# Task input
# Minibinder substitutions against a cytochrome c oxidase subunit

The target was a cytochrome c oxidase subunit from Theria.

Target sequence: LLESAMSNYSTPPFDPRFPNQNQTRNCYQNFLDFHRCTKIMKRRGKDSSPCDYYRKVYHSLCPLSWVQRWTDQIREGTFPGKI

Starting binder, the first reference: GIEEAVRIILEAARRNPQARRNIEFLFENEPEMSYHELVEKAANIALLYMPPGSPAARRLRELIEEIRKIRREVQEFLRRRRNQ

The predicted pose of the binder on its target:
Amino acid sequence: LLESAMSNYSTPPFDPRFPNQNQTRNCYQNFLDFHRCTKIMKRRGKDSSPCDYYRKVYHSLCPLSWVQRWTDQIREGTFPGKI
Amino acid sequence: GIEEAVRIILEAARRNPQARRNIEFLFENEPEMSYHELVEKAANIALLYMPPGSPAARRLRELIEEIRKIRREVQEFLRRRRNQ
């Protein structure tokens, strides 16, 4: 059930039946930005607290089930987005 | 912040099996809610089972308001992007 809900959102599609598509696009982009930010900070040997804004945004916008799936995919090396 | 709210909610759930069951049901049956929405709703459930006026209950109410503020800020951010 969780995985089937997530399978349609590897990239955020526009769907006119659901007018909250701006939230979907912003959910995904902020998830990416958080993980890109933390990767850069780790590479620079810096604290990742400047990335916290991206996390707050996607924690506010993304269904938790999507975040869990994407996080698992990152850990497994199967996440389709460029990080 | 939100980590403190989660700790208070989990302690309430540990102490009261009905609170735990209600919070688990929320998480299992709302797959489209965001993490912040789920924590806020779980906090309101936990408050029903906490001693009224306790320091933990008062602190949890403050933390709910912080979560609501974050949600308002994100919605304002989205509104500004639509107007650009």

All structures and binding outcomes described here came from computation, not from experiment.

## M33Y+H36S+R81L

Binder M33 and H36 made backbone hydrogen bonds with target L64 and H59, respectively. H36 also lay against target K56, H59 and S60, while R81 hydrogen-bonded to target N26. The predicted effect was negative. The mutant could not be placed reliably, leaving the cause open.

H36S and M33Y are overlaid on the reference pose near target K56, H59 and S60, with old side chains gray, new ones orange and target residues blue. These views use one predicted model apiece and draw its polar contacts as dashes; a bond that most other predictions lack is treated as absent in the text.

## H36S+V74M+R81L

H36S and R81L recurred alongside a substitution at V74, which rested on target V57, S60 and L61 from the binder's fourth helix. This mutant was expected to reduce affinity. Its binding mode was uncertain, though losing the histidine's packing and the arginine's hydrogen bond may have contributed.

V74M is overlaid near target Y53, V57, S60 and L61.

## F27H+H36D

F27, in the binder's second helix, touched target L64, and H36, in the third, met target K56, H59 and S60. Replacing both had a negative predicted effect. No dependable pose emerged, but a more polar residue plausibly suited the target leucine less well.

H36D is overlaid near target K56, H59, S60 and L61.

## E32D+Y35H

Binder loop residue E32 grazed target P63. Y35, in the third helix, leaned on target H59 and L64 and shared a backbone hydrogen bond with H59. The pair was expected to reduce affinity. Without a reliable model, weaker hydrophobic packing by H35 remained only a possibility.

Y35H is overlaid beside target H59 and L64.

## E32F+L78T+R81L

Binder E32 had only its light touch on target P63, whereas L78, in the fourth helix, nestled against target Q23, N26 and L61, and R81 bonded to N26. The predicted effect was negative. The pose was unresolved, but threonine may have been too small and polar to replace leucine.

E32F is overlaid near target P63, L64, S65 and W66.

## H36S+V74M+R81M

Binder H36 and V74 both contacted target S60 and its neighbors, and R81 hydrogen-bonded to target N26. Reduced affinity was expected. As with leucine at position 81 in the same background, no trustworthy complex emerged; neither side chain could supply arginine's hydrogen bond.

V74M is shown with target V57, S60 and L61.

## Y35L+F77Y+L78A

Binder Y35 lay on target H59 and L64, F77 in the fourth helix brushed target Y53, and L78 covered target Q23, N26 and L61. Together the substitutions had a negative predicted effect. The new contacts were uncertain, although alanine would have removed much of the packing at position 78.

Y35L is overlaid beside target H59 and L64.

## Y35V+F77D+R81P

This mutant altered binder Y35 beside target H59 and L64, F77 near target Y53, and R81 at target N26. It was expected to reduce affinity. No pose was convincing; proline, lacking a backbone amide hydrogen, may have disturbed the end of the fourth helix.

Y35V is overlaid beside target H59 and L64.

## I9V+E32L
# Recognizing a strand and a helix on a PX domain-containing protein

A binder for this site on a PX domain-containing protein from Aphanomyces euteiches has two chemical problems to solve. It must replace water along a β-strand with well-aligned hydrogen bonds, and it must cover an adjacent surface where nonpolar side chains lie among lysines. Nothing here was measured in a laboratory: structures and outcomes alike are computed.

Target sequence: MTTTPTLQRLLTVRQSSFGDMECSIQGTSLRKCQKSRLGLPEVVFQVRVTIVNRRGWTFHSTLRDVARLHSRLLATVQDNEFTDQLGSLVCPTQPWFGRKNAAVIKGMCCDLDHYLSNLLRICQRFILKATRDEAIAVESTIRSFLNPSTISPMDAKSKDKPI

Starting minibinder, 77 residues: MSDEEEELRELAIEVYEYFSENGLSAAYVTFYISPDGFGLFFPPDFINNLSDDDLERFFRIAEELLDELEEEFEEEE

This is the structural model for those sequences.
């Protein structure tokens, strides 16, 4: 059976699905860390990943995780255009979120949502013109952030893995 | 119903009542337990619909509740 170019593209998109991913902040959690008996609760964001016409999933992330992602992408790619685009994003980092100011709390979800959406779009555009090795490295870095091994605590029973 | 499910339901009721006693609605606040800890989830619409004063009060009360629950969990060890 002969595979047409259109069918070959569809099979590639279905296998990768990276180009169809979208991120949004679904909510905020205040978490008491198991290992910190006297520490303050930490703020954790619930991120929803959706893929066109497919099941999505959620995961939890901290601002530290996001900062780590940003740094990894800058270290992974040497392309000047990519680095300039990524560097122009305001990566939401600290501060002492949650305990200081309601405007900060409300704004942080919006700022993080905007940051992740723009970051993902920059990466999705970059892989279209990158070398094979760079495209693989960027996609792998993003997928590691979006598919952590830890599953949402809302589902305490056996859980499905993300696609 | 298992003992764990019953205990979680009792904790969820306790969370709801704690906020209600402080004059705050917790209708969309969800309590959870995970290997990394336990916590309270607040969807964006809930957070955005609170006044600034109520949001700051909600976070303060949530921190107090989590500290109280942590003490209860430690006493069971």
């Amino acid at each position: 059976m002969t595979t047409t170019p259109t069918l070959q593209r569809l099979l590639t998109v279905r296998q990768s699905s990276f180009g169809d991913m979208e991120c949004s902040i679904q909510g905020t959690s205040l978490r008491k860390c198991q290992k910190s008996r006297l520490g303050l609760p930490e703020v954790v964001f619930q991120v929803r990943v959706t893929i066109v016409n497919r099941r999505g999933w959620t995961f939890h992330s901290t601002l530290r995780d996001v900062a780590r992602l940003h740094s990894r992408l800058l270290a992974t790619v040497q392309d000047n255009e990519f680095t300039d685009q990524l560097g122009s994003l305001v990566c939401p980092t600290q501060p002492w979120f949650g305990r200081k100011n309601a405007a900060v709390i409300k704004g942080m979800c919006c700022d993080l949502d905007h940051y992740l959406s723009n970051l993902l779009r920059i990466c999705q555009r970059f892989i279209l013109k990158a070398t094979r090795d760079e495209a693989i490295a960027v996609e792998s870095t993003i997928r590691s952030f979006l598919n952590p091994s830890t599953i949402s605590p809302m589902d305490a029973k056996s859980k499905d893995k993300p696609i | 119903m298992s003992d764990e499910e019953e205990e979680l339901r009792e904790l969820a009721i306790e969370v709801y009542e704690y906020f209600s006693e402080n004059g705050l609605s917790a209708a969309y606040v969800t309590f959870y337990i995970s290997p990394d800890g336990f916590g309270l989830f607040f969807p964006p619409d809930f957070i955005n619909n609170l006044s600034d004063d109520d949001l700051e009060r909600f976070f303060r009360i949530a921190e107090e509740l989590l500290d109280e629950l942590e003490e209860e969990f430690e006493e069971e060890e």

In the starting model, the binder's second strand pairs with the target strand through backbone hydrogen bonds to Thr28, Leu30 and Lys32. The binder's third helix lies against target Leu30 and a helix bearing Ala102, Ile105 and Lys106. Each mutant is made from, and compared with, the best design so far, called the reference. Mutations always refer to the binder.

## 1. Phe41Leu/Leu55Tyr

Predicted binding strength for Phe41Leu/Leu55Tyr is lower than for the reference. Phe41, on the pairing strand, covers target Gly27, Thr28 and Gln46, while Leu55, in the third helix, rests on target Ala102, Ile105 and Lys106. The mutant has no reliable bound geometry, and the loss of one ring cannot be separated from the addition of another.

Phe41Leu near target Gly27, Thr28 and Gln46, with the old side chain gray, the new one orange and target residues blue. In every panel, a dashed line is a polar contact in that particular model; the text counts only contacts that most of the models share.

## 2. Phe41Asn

# Task instructions
Please copy the lines above from the line with "## H36S+V74M+R81M" up to and including the line with "## Y35L+F77Y+L78A", exactly as written and with nothing else.

# Finished task
## H36S+V74M+R81M

Binder H36 and V74 both contacted target S60 and its neighbors, and R81 hydrogen-bonded to target N26. Reduced affinity was expected. As with leucine at position 81 in the same background, no trustworthy complex emerged; neither side chain could supply arginine's hydrogen bond.

V74M is shown with target V57, S60 and L61.

## Y35L+F77Y+L78A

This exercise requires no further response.